> _EXERCISE_:
Go through the records below and report each line with "overlaid" in it.

> _MATERIAL PROVIDED_:
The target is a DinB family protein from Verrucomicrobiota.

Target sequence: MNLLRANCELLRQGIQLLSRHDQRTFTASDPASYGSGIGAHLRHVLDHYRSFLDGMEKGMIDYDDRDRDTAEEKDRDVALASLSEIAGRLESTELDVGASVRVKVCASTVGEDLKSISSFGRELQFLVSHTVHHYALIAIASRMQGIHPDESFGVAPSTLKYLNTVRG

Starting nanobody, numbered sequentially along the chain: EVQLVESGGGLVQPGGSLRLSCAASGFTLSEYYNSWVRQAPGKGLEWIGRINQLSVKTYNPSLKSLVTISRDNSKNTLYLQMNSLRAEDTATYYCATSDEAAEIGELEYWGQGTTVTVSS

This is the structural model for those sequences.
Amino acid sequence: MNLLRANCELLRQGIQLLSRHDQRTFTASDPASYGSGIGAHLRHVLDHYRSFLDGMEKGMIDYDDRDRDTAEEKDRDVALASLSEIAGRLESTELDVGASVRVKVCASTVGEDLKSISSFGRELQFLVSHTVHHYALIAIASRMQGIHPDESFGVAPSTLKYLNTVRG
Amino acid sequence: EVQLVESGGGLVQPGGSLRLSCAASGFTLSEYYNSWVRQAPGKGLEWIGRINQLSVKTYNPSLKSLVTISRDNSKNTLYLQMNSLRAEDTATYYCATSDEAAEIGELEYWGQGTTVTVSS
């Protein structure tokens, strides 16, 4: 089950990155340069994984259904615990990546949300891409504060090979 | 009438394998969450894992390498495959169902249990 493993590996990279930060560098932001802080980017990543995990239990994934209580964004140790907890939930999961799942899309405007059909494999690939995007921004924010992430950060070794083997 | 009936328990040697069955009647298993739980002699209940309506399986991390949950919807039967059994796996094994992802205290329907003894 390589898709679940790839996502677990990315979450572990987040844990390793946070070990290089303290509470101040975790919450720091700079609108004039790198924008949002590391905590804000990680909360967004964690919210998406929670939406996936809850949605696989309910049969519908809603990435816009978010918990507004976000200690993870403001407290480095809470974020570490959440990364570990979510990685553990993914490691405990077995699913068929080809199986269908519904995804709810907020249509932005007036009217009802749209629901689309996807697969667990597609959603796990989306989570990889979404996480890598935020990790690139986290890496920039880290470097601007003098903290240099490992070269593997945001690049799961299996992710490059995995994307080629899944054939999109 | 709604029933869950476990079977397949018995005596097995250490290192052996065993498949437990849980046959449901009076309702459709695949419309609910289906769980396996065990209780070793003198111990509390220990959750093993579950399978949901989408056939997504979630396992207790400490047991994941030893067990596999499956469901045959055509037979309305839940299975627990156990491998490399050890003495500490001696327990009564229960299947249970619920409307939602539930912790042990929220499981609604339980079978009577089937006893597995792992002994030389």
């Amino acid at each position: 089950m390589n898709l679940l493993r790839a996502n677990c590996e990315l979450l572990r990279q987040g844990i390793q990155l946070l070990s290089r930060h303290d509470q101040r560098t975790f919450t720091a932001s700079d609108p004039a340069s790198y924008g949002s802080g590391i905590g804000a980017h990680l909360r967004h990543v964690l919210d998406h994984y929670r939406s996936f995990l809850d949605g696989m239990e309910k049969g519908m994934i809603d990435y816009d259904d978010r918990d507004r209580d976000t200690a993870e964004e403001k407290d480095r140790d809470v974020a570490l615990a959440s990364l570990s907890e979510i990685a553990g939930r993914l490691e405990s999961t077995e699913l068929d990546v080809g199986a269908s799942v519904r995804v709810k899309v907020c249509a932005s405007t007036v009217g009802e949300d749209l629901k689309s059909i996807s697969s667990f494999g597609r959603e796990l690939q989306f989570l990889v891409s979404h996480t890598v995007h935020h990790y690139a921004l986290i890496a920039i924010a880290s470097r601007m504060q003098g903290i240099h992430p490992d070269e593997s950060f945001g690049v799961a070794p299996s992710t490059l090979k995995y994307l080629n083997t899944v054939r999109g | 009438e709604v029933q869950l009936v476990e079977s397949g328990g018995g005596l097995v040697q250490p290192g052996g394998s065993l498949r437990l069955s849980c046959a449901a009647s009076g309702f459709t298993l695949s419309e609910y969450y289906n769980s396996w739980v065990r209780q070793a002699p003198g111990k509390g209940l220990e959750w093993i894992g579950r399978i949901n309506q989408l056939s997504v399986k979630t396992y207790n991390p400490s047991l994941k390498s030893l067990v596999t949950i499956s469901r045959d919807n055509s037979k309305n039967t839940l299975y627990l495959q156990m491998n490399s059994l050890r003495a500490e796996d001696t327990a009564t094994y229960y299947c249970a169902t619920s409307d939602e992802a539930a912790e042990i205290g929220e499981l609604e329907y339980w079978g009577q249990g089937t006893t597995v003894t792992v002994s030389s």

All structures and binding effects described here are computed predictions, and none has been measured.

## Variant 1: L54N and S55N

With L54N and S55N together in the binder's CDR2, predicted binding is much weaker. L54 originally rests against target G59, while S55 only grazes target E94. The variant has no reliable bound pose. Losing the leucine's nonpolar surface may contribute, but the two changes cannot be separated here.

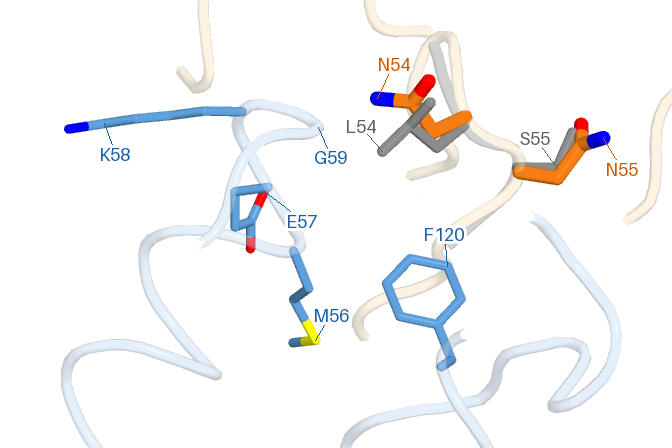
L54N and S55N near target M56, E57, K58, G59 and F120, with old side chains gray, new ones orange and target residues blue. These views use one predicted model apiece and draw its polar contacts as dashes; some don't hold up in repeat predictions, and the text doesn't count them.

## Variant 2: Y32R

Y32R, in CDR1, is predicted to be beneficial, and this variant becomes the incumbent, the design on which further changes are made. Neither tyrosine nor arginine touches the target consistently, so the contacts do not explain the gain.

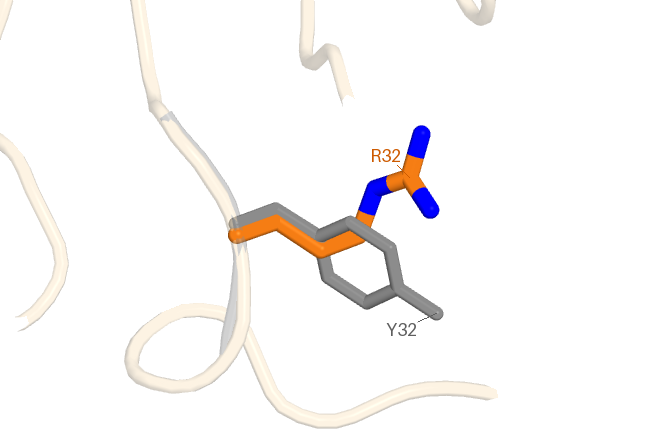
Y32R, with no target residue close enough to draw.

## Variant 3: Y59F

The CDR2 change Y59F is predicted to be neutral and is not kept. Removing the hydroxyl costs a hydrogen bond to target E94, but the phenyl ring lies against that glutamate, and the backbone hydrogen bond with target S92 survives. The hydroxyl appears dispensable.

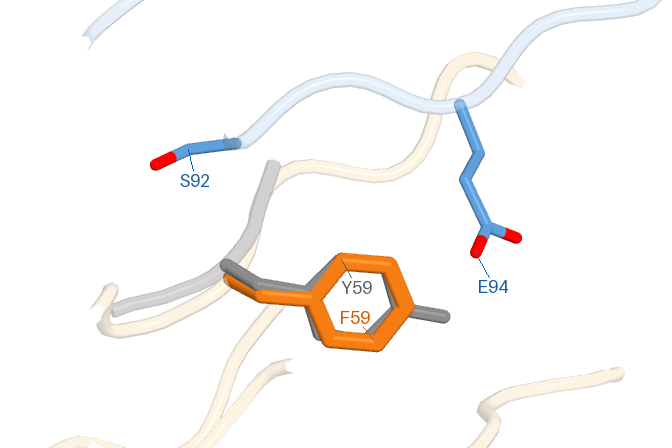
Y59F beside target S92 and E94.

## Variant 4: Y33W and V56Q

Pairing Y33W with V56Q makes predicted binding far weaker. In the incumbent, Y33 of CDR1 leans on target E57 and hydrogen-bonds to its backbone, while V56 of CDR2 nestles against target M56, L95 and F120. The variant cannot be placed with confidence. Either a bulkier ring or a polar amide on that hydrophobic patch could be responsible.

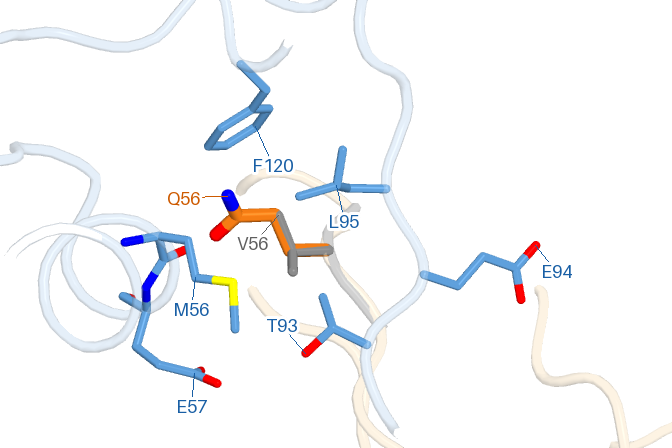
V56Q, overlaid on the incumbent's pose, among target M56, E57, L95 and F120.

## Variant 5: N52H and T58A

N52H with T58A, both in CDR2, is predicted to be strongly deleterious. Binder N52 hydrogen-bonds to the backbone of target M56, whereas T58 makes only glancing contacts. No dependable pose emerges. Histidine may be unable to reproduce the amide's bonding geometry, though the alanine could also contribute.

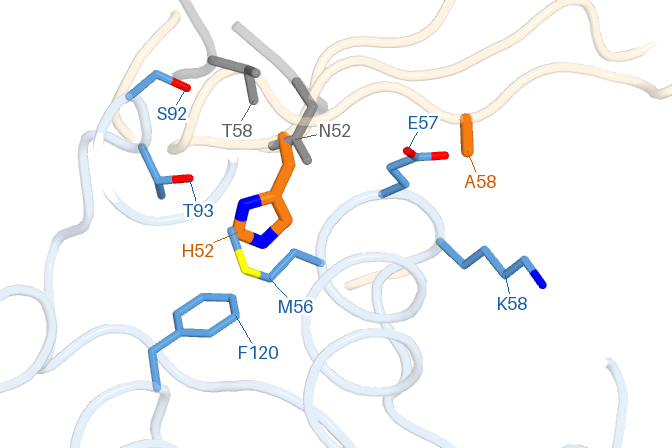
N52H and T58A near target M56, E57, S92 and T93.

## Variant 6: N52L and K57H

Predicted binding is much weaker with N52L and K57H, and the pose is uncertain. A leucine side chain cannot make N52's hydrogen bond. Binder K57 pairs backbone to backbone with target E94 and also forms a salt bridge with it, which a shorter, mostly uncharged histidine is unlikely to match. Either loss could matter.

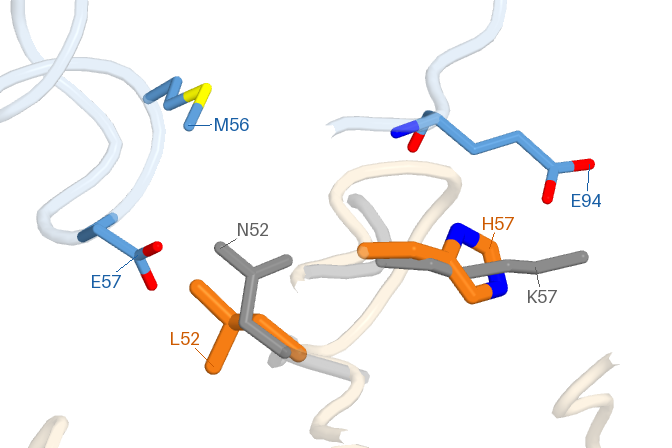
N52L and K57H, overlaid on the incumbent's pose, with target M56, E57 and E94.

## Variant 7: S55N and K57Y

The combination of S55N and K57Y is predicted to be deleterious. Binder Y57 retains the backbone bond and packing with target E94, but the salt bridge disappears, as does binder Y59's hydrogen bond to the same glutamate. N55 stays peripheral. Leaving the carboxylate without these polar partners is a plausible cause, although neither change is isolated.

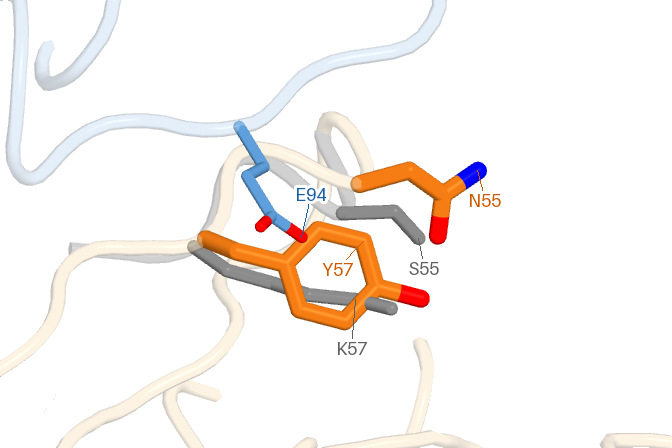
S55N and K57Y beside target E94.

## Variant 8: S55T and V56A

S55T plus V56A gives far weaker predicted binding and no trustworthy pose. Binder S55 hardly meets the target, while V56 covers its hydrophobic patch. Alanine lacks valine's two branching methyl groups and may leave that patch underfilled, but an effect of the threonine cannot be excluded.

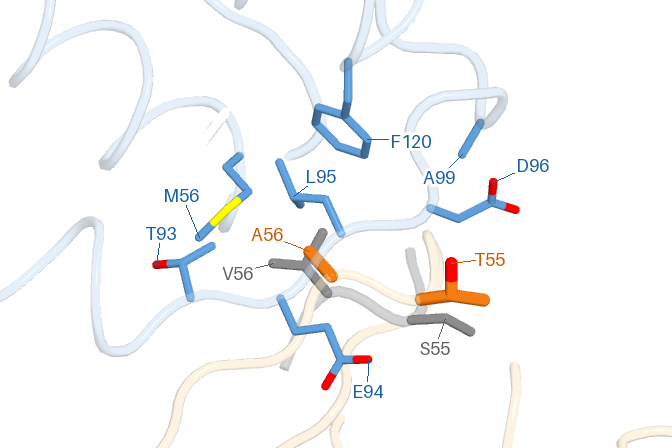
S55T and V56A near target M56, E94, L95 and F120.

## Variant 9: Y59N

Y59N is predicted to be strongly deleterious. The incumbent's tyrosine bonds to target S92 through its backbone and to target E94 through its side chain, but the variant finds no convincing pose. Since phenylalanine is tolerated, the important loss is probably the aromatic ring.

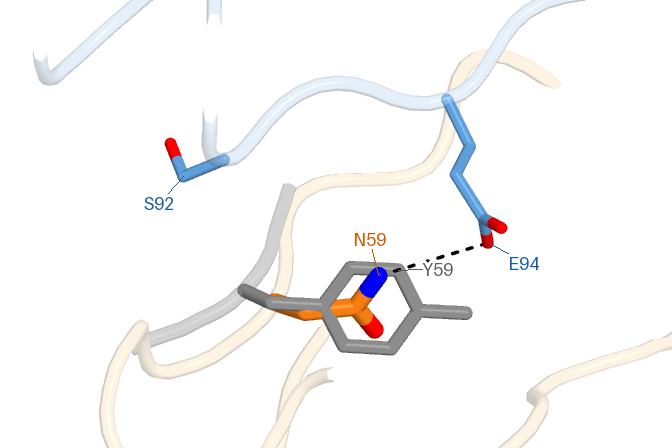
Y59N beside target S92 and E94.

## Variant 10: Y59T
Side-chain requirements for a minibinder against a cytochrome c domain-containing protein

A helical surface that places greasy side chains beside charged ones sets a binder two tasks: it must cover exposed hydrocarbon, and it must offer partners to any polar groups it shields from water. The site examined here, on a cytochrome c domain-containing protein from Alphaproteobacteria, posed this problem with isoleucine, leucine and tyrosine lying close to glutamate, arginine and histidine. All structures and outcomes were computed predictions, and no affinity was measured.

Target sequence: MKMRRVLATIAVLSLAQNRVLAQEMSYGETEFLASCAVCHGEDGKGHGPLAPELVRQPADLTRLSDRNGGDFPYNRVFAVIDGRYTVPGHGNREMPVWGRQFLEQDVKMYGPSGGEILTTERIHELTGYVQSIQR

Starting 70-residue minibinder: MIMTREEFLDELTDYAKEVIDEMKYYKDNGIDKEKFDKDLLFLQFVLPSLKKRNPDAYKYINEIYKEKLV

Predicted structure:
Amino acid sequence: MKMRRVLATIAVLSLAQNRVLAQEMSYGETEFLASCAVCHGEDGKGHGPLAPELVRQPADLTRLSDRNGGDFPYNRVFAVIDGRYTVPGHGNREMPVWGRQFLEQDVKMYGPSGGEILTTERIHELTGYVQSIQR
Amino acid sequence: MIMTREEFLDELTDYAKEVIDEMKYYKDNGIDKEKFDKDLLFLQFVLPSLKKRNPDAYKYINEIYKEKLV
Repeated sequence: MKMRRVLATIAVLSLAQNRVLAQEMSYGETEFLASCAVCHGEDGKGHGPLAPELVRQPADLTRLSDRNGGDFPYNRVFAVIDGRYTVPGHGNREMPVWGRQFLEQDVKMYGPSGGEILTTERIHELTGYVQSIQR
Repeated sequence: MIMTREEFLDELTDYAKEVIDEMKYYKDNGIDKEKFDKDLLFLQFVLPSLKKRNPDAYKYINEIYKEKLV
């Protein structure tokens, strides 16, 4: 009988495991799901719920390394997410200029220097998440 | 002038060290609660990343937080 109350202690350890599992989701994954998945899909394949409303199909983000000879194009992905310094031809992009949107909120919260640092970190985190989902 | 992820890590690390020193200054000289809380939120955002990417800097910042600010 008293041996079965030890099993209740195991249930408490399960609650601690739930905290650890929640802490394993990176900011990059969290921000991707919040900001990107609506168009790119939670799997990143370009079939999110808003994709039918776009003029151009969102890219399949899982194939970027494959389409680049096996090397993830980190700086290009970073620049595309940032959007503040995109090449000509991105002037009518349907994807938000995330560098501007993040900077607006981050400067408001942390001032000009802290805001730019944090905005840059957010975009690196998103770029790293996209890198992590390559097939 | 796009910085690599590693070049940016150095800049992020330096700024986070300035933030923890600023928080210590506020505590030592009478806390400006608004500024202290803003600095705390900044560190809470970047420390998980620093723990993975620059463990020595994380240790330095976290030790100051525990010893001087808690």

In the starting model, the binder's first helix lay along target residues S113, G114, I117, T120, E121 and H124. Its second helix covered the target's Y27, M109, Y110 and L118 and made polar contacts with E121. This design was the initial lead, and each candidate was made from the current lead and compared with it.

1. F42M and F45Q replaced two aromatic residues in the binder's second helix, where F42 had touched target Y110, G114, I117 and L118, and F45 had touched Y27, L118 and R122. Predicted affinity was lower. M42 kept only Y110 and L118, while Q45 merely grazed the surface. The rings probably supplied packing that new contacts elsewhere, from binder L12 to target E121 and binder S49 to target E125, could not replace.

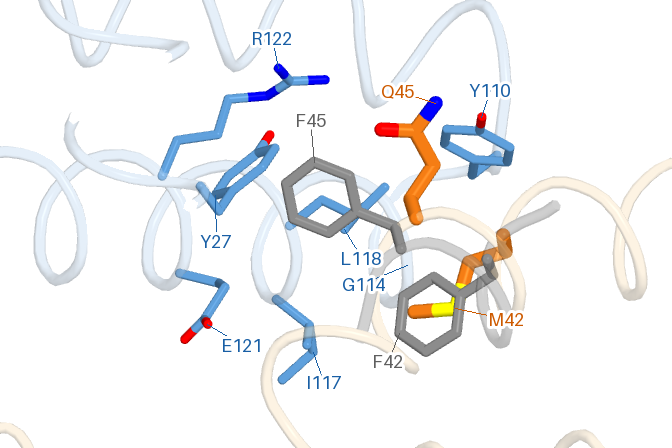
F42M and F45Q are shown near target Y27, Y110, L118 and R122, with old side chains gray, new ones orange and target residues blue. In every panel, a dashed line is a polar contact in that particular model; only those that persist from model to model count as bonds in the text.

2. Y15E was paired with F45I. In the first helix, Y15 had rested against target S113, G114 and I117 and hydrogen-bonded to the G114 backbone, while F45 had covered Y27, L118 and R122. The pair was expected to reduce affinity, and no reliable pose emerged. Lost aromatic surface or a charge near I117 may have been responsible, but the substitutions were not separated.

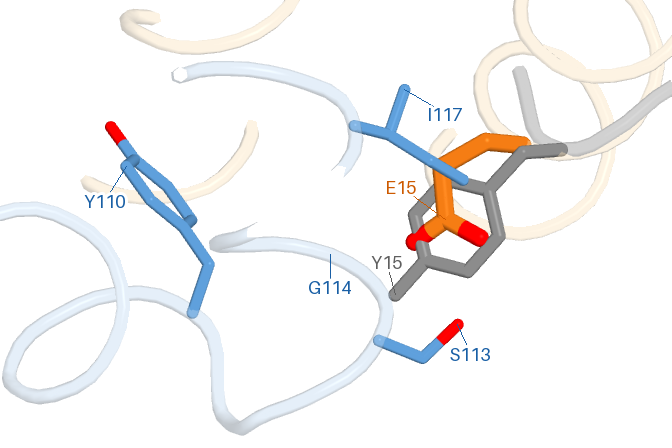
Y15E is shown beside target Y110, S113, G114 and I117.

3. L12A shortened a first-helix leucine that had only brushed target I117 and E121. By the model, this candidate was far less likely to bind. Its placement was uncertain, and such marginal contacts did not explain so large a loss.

> _EXERCISE RESPONSE_:
V56Q, overlaid on the incumbent's pose, among target M56, E57, L95 and F120.
N52L and K57H, overlaid on the incumbent's pose, with target M56, E57 and E94.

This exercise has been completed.